Au point de civilisation où nous sommes parvenus, la peine de mort est-elle encore nécessaire à la société, et par conséquent la peine de mort est-elle encore légitime ? Voilà la question, la seule que je pose, la seule utile à poser, et si nous la posons, c’est déjà une preuve qu’il y a doute dans un grand nombre d’esprits. Or, dès qu'il y a doute, le législateur ne doit-il pas s'abstenir ? »
Lamartine établit ensuite une distinction entre la loi du talion, qui aboutit à la peine de mort, et la réclusion à perpétuité, dont la philosophie est d'après lui plus digne d'une nation civilisée.
« Nous disons, et l’histoire est notre témoin, qu’il y a à la loi deux espèces de sanction de nature différente, et qu’à mesure que le genre humain se civilise, que les législations se perfectionnent, la société se défend davantage par l’une ou par l’autre de ces sanctions pénales.
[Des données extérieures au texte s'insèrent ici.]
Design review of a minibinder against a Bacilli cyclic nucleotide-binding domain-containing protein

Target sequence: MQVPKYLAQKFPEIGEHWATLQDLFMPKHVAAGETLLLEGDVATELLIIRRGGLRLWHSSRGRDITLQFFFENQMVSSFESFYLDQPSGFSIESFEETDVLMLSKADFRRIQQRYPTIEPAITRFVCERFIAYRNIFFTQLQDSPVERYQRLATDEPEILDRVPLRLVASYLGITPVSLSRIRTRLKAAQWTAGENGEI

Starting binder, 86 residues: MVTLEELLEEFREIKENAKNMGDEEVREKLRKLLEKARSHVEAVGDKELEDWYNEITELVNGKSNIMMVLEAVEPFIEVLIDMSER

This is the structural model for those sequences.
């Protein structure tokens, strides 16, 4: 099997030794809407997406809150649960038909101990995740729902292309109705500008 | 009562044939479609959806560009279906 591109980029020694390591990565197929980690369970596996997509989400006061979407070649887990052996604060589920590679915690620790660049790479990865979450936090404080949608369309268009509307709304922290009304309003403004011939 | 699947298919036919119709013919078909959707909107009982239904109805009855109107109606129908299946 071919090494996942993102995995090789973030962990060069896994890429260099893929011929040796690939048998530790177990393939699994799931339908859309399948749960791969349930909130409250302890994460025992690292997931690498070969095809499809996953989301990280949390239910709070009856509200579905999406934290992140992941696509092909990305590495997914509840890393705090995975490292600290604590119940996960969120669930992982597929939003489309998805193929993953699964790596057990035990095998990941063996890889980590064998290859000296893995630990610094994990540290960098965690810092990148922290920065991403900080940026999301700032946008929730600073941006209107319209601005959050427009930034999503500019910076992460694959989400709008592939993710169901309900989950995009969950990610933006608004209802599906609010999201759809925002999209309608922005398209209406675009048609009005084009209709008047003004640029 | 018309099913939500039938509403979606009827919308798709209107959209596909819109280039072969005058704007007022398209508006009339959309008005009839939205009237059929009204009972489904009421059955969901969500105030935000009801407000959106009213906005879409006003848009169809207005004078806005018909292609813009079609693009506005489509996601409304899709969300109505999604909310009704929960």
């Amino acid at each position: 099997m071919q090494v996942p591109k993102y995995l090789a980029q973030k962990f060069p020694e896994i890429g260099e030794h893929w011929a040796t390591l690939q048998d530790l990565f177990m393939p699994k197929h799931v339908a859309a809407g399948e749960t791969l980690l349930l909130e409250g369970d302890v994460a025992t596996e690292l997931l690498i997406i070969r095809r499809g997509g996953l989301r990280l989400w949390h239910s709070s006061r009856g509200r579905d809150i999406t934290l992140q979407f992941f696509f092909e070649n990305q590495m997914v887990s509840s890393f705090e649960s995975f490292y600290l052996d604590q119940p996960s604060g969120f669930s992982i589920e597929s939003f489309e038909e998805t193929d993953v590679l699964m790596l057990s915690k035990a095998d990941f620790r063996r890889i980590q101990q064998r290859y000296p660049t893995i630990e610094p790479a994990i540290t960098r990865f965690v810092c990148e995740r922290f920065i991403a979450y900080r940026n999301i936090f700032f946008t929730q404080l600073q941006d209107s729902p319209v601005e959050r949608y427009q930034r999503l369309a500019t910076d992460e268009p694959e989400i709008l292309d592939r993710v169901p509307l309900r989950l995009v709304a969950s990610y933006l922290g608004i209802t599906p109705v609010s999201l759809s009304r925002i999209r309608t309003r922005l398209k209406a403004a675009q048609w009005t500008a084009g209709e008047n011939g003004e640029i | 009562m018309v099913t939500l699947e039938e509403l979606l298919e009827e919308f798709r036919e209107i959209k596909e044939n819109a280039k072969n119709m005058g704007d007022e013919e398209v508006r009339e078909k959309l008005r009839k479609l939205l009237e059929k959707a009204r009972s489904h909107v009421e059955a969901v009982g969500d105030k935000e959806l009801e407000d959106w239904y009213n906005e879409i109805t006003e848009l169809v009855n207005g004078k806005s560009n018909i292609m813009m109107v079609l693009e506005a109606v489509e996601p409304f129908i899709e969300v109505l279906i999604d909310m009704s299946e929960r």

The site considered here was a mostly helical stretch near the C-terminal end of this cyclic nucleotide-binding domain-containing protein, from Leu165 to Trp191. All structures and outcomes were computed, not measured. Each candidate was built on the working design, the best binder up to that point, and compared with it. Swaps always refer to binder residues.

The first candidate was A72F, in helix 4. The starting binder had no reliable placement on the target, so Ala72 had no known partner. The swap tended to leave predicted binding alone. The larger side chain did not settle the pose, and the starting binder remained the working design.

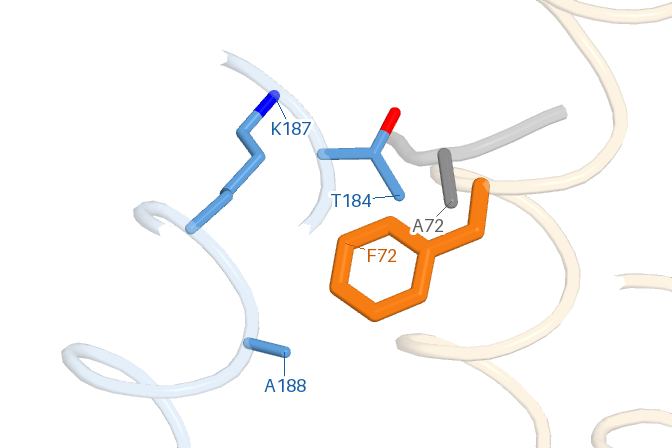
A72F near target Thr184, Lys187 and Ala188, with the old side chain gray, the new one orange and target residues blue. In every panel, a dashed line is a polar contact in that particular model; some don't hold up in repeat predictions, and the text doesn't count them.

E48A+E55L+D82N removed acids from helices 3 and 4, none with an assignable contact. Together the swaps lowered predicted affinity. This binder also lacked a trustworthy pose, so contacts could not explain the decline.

Je m’explique : il y a une sanction matérielle brutale, inflictive, sanglante, que vous appelez la loi du talion, qui punit l’homme dans sa chair, qui frappe parce qu’on a frappé, qui jette un cadavre sur un cadavre, qui lave le sang dans le sang. Cette sanction aboutit à la peine de mort [...].
Mais il y a une sanction nouvelle, une sanction morale, une sanction non charnelle, non mortelle, non sanglante, aussi puissante, mille fois plus puissante que la vôtre, sanction que la société substitue graduellement à l’autre à mesure que la société se spiritualise et se moralise elle-même davantage. Celle-là consiste dans l’impuissance où l’on met le criminel de récidiver, dans la correction qu’on lui inflige, dans la solitude qui le force à réfléchir, dans le travail qui dompte les passions, dans l’instruction qui éclaire, dans la religion qui change le cœur, enfin dans l’ensemble de ces mesures défensives et correctives qui préservent la société et améliorent le criminel : entre ces deux systèmes, il y a tout l’espace parcouru des bûchers et des tortures, au système pénitentiaire. »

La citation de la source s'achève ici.